---------- THE INPUT

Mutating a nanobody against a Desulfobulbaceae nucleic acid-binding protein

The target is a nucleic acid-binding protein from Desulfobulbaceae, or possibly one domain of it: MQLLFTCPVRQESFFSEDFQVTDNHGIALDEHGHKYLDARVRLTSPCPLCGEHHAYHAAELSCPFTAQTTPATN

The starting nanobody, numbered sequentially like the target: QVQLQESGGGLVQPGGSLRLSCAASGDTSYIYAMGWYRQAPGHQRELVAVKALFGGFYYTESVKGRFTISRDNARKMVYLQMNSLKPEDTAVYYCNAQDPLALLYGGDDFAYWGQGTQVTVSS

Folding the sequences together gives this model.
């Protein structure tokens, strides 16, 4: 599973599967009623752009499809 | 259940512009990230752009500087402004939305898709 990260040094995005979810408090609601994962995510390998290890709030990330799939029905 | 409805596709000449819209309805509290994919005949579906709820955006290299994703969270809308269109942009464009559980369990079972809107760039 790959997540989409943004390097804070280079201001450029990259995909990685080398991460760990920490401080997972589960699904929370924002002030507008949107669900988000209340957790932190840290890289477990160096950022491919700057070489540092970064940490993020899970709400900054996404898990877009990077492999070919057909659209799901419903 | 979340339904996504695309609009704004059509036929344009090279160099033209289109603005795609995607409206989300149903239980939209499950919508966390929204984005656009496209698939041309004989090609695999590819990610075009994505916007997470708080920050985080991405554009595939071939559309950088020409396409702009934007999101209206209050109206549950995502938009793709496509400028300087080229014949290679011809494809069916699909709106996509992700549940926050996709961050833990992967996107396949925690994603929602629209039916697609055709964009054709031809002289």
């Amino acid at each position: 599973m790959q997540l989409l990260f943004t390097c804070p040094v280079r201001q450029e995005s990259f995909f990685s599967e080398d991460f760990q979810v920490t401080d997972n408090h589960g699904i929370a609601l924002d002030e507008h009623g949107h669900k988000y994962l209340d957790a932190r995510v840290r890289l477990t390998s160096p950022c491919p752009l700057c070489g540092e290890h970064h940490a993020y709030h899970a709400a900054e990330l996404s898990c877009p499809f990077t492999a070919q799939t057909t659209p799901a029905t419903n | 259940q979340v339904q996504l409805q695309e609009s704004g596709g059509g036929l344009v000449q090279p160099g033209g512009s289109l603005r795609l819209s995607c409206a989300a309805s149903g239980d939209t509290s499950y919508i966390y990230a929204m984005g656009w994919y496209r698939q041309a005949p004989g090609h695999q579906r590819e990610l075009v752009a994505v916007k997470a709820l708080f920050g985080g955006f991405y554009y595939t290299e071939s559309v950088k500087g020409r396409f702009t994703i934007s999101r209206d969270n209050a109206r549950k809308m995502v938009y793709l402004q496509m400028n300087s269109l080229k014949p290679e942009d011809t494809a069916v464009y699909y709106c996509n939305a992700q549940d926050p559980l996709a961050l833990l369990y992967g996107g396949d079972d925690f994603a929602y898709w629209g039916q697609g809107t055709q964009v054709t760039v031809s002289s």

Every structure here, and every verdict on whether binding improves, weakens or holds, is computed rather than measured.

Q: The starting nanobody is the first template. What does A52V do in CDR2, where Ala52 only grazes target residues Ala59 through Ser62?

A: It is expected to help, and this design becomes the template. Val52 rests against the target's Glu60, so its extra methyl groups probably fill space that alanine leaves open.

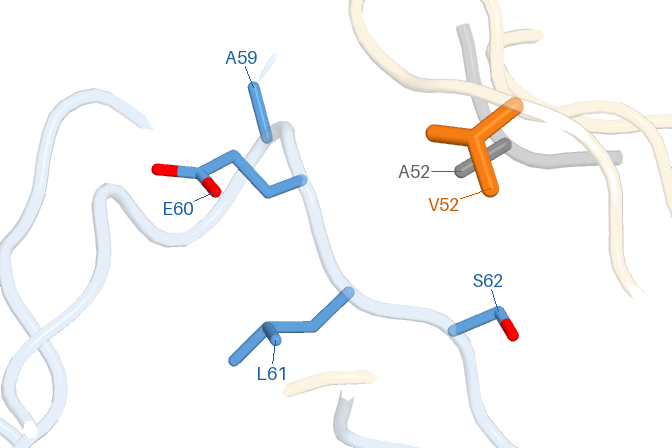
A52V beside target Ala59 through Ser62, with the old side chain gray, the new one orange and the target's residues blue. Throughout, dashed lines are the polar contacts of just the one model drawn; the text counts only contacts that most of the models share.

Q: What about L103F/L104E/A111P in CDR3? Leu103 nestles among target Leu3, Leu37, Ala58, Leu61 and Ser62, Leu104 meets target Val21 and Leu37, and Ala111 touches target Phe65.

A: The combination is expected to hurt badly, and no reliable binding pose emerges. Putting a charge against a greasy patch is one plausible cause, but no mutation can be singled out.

--------------------

Starting at the top of the data above, repeat every line exactly until the line containing "Folding the sequences" has been given, then stop.

Mutating a nanobody against a Desulfobulbaceae nucleic acid-binding protein

The target is a nucleic acid-binding protein from Desulfobulbaceae, or possibly one domain of it: MQLLFTCPVRQESFFSEDFQVTDNHGIALDEHGHKYLDARVRLTSPCPLCGEHHAYHAAELSCPFTAQTTPATN

The starting nanobody, numbered sequentially like the target: QVQLQESGGGLVQPGGSLRLSCAASGDTSYIYAMGWYRQAPGHQRELVAVKALFGGFYYTESVKGRFTISRDNARKMVYLQMNSLKPEDTAVYYCNAQDPLALLYGGDDFAYWGQGTQVTVSS

Folding the sequences together gives this model.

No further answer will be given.